這項技術能在接近常溫常壓的水溶液中組裝出堅固的鋯基MOF，並同步將酵素安全封裝。過往受限於嚴苛的合成條件，鋯基MOF材料蛋白質藥物傳輸領域的潛力始終未能充分發揮。此機制能將酵素、藥物或其他生物活性物質包覆於鋯基MOF中時，透過掌握包覆物表面的酸鹼性質，提高包覆的成功率和活性物質的穩定性。科學家如今能在常溫常壓的水溶液中，將酵素穩固包覆於堅韌的鋯基 MOF 中，如同為其打造專屬的防護殼。

此技術為生醫應用開闢新途徑，也使高效生物催化劑的製造邁向實用化。把材料組裝的「萬用鑰匙」，未來亦有潛力延伸應用於稀土回收等綠色科技領域，將臺灣的研發實力轉化為解決全球稀土供應困境的關鍵力量。

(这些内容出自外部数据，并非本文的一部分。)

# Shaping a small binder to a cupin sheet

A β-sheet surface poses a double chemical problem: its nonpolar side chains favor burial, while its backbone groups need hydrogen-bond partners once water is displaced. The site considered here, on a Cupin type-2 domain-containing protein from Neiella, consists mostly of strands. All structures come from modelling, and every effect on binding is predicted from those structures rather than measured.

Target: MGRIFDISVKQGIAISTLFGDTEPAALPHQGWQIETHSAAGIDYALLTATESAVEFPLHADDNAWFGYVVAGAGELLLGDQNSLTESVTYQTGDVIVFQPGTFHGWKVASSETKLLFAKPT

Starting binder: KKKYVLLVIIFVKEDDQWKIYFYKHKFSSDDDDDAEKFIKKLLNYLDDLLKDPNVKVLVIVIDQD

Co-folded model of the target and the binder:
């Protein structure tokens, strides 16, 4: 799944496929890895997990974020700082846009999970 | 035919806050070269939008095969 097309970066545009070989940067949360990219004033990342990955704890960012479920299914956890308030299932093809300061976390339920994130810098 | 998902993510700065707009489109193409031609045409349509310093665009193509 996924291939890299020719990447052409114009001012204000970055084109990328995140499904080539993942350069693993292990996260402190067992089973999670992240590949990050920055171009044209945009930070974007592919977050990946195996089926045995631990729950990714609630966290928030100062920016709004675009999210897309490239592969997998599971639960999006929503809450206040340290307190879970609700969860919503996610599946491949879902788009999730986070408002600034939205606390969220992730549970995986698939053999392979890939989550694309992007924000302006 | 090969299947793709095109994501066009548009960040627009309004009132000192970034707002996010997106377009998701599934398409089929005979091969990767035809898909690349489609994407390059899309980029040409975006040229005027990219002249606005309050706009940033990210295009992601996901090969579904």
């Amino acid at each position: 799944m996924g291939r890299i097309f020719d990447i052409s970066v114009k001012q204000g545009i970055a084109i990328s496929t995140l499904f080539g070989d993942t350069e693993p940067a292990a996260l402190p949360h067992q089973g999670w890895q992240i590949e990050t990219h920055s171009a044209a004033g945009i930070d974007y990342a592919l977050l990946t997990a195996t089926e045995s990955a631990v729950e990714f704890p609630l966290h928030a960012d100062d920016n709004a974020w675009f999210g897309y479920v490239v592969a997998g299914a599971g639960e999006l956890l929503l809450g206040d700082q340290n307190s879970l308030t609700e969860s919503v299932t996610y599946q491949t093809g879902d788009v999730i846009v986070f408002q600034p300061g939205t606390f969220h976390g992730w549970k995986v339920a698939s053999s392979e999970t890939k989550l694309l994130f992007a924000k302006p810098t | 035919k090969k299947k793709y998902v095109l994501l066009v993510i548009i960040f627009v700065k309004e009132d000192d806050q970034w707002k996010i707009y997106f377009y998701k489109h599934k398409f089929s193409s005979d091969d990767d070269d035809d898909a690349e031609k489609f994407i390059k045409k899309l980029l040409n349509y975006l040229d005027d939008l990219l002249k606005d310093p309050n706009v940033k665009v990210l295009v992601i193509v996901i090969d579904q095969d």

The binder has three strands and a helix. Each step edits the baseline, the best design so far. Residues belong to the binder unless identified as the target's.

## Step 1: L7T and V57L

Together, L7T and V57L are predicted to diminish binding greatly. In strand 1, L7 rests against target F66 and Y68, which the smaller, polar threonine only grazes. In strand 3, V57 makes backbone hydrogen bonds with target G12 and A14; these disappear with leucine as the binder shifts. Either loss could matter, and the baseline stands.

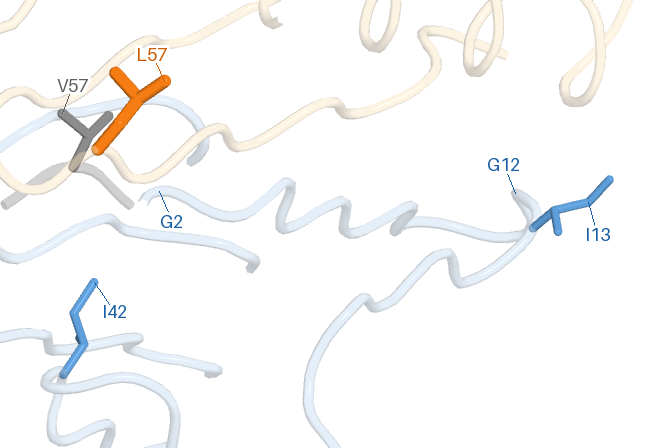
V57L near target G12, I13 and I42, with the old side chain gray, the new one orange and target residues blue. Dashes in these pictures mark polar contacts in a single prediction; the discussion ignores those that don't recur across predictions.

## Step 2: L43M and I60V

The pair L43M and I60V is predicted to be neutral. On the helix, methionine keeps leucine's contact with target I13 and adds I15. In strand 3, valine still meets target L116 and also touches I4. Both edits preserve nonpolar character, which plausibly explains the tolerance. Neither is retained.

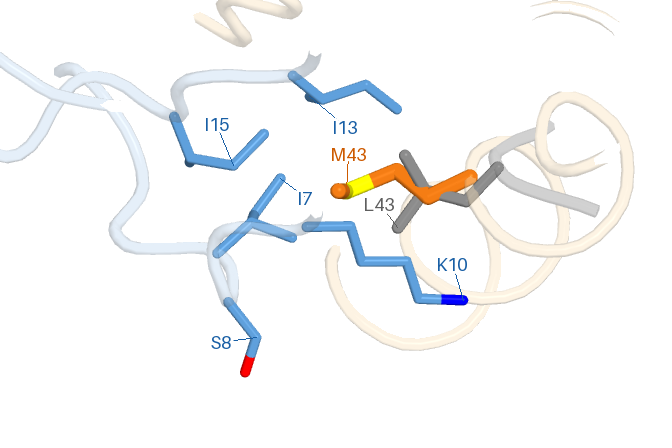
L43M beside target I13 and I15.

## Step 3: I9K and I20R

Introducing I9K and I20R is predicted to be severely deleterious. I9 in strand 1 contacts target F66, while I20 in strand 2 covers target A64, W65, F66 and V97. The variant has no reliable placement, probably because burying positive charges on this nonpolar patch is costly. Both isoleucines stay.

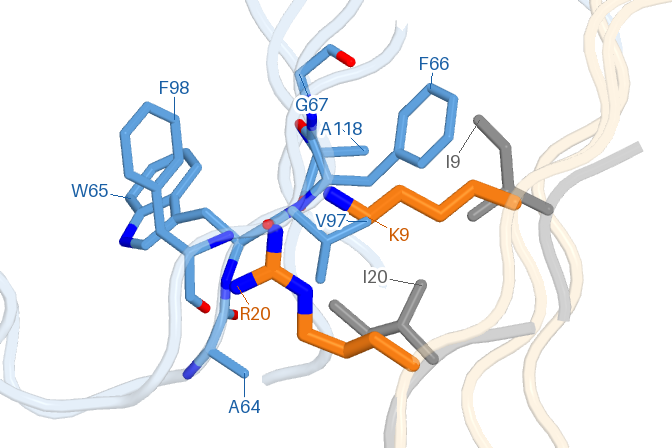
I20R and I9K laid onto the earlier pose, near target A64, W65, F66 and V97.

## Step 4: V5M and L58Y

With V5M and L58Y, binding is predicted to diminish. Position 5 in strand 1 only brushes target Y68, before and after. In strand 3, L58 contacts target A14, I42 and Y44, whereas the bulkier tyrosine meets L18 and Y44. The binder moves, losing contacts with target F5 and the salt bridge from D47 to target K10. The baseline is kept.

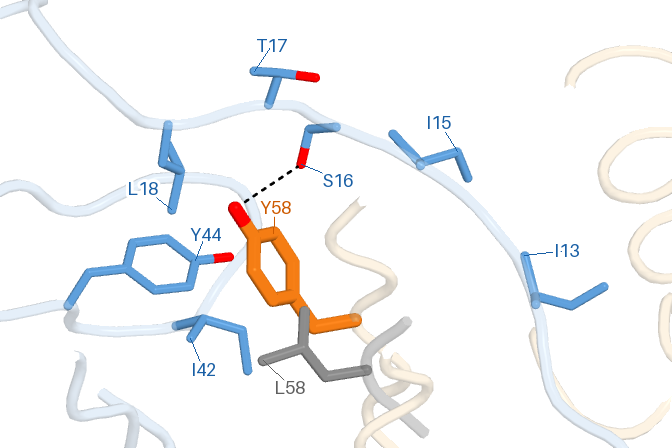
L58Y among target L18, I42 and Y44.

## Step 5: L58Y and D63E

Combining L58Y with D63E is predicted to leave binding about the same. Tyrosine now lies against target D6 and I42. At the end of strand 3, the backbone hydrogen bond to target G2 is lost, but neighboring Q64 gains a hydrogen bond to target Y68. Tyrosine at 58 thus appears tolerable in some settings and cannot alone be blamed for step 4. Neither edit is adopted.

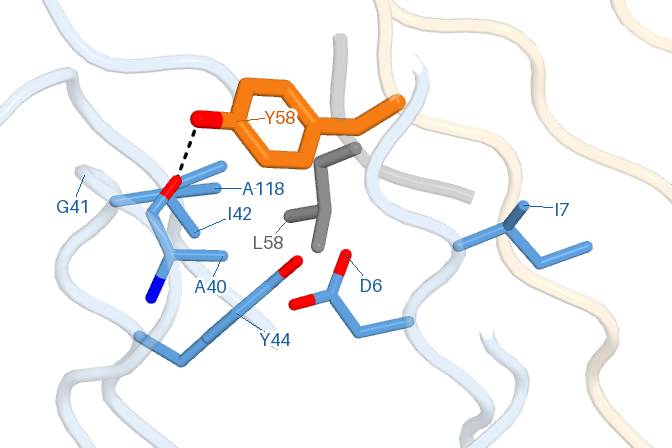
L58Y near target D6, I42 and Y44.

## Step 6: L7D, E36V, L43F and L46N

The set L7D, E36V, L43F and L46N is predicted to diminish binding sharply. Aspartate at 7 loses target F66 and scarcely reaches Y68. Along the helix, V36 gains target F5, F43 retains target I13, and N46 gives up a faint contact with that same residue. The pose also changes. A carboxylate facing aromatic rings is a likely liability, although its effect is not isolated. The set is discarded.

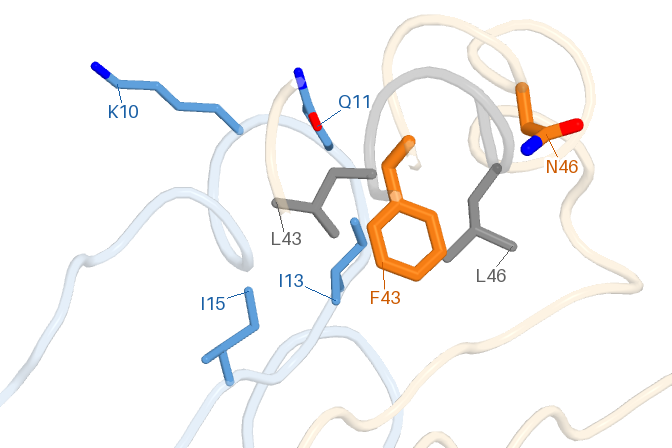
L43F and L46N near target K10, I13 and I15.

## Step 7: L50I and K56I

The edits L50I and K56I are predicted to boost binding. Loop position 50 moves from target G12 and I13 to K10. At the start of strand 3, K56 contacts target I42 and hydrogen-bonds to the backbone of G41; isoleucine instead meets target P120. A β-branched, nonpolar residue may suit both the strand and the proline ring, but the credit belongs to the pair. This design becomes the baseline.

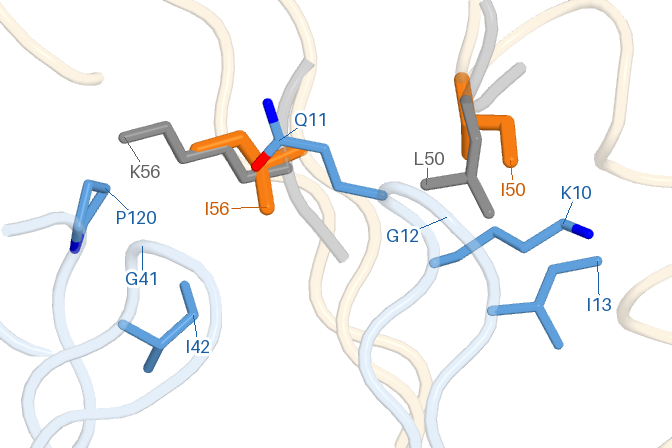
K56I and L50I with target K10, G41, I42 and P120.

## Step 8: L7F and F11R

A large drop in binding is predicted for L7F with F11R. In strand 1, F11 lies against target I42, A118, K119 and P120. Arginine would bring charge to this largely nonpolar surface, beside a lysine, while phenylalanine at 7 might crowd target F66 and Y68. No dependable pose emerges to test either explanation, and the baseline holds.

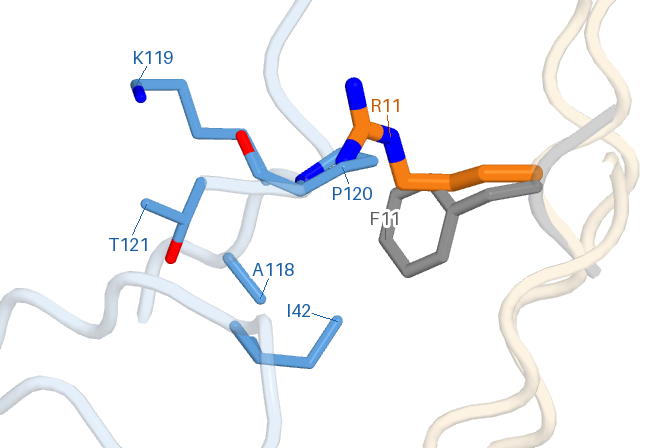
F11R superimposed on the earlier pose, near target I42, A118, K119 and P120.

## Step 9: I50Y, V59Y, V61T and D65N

A research team led by Professor Shieh Fa-Kuen from the Department of Chemistry at National Central University has pioneered a solid-state crystallization in aqueous phase (SSC) strategy that enables the formation of robust zirconium-based metal–organic frameworks (MOFs) under near-ambient, water-based conditions. This breakthrough allows enzymes to be safely encapsulated during the crystallization process, achieving the long-standing goal of protecting active biomolecules under truly mild synthesis conditions. The team’s findings were selected as a cover story in the flagship chemistry journal Angewandte Chemie. Additionally, this work is dedicated to the memory of a dear friend, an outstanding collaborator of the BioMOF team in Taiwan, Prof. Chia-Kuang (Frank) Tsung, who passed away from COVID-19 in Boston on January 5, 2021.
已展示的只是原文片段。